Gelesen & Wiedergelesen

Autor

Frank Simon-Ritz

Erstdruck in: Thüringer Allgemeine / Thüringische Landeszeitung, 7.5.2020. / Alle Rechte beim Autor. Der Abdruck erfolgt mit freundlicher Genehmigung des Autors.

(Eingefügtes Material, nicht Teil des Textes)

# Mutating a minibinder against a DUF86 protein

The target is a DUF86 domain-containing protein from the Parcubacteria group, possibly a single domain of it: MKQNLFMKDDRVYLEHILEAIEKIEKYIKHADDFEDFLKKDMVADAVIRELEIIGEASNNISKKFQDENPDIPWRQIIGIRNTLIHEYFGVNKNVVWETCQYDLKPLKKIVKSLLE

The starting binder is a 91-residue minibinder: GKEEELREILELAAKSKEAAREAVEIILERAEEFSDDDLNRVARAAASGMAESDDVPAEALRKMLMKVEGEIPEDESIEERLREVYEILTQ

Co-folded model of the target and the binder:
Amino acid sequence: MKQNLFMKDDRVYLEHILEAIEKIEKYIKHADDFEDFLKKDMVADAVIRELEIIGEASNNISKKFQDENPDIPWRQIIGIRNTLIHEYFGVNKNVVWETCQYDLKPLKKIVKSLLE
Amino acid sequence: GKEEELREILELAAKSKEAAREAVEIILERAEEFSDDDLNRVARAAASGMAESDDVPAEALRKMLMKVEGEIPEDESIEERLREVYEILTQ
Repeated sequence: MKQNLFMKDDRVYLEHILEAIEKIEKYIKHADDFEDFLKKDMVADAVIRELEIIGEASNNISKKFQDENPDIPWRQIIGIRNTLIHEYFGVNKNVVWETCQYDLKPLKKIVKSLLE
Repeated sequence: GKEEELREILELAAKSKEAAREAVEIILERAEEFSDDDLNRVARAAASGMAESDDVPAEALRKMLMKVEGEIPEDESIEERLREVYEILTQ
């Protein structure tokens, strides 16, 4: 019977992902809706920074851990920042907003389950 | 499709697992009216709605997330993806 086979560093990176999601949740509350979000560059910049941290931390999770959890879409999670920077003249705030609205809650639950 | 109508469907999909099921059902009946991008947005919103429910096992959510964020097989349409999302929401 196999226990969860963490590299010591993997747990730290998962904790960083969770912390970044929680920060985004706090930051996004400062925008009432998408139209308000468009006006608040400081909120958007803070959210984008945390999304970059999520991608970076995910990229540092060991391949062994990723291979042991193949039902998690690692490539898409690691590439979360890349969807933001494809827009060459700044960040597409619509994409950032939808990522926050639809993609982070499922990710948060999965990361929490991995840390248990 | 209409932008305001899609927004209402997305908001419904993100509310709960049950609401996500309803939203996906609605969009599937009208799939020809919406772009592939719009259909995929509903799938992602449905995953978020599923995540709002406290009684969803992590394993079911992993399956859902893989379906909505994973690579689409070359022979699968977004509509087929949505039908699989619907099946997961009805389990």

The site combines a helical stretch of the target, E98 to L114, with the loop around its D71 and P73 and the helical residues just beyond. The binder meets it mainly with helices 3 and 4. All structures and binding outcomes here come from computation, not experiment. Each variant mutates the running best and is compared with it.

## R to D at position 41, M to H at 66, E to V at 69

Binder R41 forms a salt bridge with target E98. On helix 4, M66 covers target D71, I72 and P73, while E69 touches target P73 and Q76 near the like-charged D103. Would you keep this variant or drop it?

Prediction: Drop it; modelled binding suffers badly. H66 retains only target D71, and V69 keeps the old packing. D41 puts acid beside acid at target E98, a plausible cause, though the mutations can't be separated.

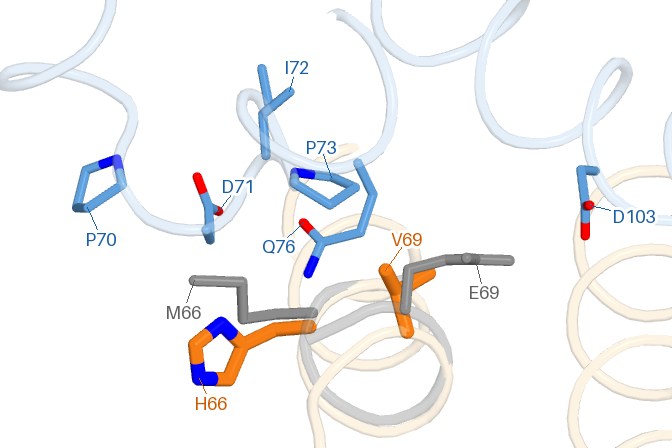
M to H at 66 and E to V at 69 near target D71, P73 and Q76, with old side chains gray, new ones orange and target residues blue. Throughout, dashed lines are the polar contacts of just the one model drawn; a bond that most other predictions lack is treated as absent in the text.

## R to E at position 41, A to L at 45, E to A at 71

Gele­sen von Frank Simon-Ritz

Im Gehege der Großstadt

 

Es sind zum Teil ziem­lich gelun­gene Groß­stadt-Gedichte mit sehr eige­nen Wahr­neh­mun­gen und sehr eige­ner sprach­li­cher Fas­sung, die der junge Autor Hen­ning Krei­tel in sei­nem Gedicht­band »im stadt­ge­hege« vor­ge­legt hat. Schon der Titel steht für die Ambi­va­lenz der Beob­ach­tun­gen Krei­tels. Die Stadt, die für Krei­tel unver­kenn­bar die Groß­stadt Ber­lin ist, steht auf der einen Seite für Undurch­dring­lich­keit, Grell­heit, Bedro­hung. Das Gehege hin­ge­gen ist der Ort beson­de­rer Für­sorge und Pflege, im über­tra­ge­nen Sinne kann das für die Fami­lie, den Freun­des­kreis oder auch den Kiez gel­ten. Bedro­hung und Gebor­gen­heit ste­hen ein­an­der also gegen­über bzw. sie ste­hen im Grunde unmit­tel­bar neben­ein­an­der und der »Groß­städ­ter« wech­selt unauf­hör­lich von der einen in die andere Zone.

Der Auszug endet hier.